By Dimitris Lempesis
Photo: Tate Archive
Mike Nelson is the next artist to take on the Tate Britain Commission 2019, the Commission, supported by Sotheby’s invites artists to create a new artwork in response to the grand space of the Duveen Galleries. For the “The Asset Strippers” Mike Nelson has transformed the heart of Tate Britain into somewhere between a sculpture court and an asset strippers’ warehouse, carefully selecting objects from a past world, the post-war Britain that framed his childhood. Nelson’s project has been informed by the Duveen Galleries’ origins as the first purpose-built sculpture galleries in England, intended to rival the sculpture court at the British Museum and the V&A’s cast room, turning the neo-classical galleries into a warehouse of monuments to a lost era and the vision of society it represented. Nelson is interested in the cultural and social contexts behind the objects he has carefully selected, as well as their material qualities. As the artist explains: “Their manipulation and arrangement subtly shifts them from what they once were into sculpture, and then back again to what they are – examples of the machines and equipment left over from industry and infrastructure. The exhibition weaves this allusion with that of British history. It presents us with a vision of artefacts cannibalised from the last days of the industrial era in place of the treasures of empire that would normally adorn such halls”. The artist has scoured online auctions of company liquidators and salvage yards to amass a collection of objects which point to the decline of British industry, infrastructure and the welfare state.
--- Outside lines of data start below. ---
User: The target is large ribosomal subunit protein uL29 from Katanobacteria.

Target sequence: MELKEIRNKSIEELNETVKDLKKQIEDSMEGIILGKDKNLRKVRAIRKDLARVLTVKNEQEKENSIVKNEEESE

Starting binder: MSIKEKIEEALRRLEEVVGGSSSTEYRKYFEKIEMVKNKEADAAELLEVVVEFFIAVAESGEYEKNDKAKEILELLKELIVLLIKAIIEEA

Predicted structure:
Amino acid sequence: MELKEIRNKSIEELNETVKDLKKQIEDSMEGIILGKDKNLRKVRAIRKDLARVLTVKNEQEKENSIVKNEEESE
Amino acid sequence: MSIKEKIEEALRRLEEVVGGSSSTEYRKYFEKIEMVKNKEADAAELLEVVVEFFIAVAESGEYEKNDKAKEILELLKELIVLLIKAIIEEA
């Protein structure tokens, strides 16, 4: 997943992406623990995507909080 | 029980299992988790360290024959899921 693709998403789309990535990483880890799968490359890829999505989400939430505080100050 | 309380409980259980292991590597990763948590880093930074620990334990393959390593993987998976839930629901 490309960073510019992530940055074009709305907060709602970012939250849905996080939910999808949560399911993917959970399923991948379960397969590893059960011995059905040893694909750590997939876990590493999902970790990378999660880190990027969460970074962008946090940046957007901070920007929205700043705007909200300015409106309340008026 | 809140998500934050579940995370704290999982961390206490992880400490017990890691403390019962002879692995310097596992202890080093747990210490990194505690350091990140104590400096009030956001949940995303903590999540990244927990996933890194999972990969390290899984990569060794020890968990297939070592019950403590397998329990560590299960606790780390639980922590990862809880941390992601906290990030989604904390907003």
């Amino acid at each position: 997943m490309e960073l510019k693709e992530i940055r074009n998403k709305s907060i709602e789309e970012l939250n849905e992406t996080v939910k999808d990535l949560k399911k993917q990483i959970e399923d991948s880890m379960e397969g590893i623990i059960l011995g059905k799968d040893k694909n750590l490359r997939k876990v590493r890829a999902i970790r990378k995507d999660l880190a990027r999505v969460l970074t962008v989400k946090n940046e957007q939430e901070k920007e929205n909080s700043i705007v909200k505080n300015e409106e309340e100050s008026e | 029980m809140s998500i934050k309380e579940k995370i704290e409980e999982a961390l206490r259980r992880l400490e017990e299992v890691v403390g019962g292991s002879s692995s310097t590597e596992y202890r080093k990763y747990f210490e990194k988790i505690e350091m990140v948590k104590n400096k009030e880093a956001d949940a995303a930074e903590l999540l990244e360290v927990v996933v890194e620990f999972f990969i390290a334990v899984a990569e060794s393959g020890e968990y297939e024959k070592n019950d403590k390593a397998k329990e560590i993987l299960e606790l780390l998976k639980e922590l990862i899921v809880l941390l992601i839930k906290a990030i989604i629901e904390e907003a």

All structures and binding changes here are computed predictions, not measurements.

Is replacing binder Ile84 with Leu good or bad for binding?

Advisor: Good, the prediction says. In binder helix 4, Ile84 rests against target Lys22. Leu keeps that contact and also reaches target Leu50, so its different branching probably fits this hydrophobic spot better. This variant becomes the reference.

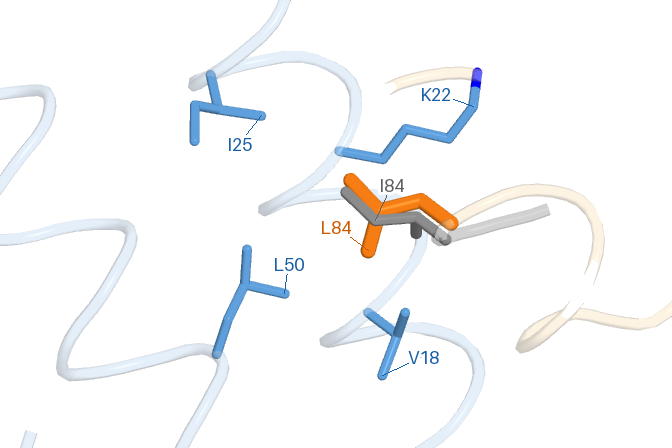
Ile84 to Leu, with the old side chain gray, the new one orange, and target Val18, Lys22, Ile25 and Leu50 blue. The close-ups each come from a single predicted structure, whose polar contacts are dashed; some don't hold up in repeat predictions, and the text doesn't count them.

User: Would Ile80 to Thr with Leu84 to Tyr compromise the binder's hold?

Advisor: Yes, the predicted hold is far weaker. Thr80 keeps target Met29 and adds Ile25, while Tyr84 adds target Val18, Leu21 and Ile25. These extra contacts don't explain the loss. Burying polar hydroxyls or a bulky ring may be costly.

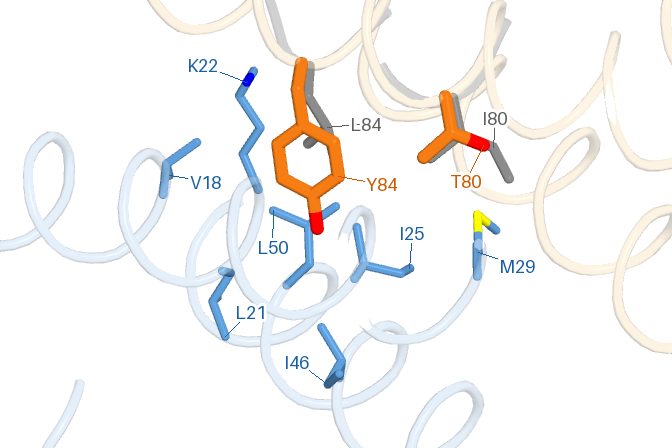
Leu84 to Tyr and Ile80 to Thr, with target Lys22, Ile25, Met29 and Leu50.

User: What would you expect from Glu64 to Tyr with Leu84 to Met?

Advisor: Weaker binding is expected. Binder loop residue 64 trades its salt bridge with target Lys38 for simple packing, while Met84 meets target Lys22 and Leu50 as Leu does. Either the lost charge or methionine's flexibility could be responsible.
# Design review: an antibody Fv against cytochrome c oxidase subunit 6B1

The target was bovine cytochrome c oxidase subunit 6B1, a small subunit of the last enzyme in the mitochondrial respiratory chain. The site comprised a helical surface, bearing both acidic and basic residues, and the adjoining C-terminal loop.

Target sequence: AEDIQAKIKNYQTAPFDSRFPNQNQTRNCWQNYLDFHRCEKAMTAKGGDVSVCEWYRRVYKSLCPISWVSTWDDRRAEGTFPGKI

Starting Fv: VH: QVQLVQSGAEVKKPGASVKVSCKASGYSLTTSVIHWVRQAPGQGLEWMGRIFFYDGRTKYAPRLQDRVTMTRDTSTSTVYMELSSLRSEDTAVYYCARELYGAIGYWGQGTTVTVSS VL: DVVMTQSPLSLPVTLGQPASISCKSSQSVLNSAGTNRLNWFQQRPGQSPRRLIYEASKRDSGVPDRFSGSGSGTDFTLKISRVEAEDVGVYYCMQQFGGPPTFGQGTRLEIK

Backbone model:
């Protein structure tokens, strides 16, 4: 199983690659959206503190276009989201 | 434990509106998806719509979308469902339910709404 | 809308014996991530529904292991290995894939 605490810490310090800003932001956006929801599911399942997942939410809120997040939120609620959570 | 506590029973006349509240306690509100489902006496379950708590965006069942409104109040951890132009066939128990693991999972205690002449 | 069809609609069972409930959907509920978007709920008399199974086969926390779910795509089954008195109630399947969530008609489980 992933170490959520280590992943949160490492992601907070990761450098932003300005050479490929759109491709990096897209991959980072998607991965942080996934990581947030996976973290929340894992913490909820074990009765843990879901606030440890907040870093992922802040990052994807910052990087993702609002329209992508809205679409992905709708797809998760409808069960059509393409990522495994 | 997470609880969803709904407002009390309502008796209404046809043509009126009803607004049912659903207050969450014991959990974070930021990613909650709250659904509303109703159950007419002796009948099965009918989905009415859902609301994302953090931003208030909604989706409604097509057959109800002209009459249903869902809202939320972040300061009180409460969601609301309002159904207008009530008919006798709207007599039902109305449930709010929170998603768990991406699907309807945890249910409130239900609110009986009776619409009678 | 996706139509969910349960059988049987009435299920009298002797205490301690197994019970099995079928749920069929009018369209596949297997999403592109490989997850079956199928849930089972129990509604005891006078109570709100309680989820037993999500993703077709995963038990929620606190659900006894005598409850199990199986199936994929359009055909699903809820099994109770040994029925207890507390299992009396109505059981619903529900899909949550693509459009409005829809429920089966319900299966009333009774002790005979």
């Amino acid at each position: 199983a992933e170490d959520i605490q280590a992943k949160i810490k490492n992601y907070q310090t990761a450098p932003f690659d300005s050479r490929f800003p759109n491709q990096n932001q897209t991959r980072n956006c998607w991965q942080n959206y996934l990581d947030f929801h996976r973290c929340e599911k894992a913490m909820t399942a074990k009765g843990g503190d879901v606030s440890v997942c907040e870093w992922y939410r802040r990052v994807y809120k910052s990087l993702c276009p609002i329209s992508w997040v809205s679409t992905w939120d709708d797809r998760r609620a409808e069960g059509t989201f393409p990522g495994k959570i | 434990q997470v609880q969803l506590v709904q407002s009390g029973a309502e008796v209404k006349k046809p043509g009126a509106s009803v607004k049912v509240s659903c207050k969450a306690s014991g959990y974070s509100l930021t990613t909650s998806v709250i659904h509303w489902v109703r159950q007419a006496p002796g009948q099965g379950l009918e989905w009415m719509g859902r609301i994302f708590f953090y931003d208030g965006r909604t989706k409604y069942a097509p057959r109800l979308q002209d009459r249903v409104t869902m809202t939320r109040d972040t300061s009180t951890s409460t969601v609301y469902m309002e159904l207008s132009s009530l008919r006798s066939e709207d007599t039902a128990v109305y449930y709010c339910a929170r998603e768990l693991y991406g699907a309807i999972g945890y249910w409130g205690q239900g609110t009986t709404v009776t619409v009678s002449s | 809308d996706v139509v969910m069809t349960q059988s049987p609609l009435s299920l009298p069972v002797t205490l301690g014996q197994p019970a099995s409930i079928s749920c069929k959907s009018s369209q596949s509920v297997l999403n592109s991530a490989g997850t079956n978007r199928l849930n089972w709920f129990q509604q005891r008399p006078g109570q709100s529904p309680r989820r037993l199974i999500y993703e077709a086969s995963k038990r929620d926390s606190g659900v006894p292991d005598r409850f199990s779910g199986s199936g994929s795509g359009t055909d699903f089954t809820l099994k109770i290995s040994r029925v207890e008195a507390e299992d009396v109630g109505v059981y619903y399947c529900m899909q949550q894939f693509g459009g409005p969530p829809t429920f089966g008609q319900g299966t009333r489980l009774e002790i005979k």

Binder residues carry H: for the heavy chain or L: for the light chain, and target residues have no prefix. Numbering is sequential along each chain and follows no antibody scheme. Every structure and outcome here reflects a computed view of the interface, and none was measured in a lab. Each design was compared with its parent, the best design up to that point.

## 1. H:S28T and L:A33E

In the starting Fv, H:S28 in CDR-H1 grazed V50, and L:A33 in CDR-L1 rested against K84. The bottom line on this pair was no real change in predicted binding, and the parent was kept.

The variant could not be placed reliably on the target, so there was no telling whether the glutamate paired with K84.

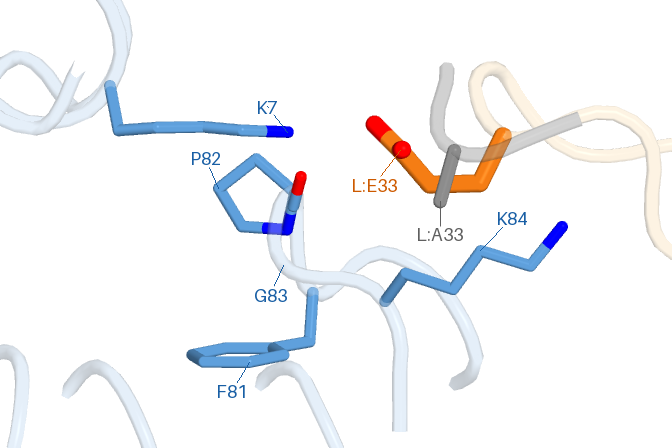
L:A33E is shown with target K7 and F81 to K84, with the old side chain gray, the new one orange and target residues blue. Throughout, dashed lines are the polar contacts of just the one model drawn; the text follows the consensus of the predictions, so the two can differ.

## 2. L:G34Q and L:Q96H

Similar to the ancient artefacts displayed in museums, The Asset Strippers presents remnants from a bygone era: knitting machines from textile factories reminiscent of the ones he grew up around in the East Midlands, woodwork stripped from a former army barracks, graffitied steel awnings used to secure a condemned housing estate in South London and doors from an NHS hospital. Presented together in an installation which fills the Duveen Galleries, Nelson creates a melancholic journey through Britain’s recent social and political history.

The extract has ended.